Under the NSF supported Engineering Research Center for Structured Organic Particulate Systems (NSF ERC-SOPS), a dropwise additive manufacturing process for solid oral drug production has been developed as an alternative to conventional pharmaceutical manufacturing methods [1]. This mini manufacturing process for the production of pharmaceuticals utilizes drop on demand printing technology for automated and controlled deposition of melt-based drug formulations onto edible substrates [2]. A supervisory control system, including on-line monitoring, automation and closed-loop control, is implemented on the process, in order to produce individual dosage forms with the desired dosage amount and crystal morphology [3].

The temperature of the deposited drops is controlled indirectly by controlling the temperature of the substrate using a Peltier device placed beneath the substrate on the xy-stage.

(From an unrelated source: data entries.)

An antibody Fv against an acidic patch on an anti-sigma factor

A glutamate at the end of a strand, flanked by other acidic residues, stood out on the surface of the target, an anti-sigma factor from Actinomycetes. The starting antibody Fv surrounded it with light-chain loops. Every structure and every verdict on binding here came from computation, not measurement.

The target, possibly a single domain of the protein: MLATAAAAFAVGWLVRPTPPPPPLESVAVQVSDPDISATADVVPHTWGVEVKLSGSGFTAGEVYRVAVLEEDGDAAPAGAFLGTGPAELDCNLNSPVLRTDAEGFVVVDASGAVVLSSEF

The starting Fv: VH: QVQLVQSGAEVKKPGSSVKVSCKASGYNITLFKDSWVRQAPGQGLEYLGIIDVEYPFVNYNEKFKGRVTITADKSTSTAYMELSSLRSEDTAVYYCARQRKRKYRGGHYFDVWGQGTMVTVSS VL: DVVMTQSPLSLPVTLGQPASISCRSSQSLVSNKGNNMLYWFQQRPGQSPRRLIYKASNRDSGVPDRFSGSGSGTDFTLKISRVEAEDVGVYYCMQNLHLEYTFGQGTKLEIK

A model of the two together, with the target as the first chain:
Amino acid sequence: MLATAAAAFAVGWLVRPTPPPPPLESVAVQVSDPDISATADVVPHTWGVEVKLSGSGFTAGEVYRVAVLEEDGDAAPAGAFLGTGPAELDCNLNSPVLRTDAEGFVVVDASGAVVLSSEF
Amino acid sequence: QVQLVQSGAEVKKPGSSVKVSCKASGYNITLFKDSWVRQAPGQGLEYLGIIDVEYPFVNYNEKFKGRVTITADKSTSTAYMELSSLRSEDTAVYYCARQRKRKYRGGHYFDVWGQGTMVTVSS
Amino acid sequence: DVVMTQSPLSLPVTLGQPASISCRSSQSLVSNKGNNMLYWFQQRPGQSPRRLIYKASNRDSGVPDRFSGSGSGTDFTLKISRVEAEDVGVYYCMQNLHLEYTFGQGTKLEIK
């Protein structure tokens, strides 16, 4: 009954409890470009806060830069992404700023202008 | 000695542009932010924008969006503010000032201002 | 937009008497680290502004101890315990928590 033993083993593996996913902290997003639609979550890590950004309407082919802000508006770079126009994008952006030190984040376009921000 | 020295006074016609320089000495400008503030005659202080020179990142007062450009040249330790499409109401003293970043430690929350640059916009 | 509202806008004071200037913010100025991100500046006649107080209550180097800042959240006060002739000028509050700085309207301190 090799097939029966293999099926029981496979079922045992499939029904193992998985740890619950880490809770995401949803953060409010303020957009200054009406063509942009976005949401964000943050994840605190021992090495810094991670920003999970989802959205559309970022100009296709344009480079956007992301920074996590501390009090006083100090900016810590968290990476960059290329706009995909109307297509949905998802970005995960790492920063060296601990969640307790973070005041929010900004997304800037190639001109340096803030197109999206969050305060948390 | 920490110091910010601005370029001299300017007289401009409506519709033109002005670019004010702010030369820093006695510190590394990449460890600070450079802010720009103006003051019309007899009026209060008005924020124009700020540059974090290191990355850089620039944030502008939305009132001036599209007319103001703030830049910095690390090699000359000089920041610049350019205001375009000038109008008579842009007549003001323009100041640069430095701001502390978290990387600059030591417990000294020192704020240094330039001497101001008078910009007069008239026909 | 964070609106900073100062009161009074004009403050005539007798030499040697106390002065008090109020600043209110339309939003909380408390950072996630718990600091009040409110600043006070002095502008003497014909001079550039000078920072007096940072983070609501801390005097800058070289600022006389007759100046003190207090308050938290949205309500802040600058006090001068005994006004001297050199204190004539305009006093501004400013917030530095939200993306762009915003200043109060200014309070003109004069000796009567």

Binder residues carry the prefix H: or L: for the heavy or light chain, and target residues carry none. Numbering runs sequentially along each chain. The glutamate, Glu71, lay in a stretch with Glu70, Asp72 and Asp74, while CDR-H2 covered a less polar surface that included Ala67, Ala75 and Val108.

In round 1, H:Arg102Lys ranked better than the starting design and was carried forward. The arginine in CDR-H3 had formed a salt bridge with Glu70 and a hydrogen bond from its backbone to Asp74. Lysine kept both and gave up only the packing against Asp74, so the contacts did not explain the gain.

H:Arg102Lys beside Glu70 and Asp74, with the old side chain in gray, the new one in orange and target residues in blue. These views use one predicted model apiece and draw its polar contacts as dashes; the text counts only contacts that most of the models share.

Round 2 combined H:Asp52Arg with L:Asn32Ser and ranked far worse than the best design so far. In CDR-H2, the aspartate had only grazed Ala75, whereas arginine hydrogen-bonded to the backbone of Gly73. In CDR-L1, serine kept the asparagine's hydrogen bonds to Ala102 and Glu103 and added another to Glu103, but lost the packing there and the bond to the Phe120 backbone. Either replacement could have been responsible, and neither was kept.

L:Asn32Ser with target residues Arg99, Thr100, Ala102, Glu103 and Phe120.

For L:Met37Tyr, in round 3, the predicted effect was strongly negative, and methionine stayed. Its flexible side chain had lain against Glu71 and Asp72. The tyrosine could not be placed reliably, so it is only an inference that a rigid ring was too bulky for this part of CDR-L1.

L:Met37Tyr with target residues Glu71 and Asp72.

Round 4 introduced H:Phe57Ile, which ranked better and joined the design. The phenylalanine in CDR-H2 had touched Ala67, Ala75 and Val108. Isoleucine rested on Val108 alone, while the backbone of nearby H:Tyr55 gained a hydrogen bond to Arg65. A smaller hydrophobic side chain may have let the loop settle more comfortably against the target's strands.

This allows control of the rate of solidification of melts and thus control of nucleation and crystallization phenomena. Precise control of the drop solidification process occurring on the substrate is very important since the crystallization temperature profile has a strong effect on product solid-state characteristics, influencing the dissolution properties and hence the bioavailability of the drug [3]. Recently, Içten et al. [3] reported that applying a fast cooling rate of 10 °C/min to the deposits containing naproxen results in faster dissolution profiles compared to a slow cooling rate of 1 °C/min, indicating that the crystallization temperature profiles can be used to enhance the solubility of dissolution limited drugs such as naproxen.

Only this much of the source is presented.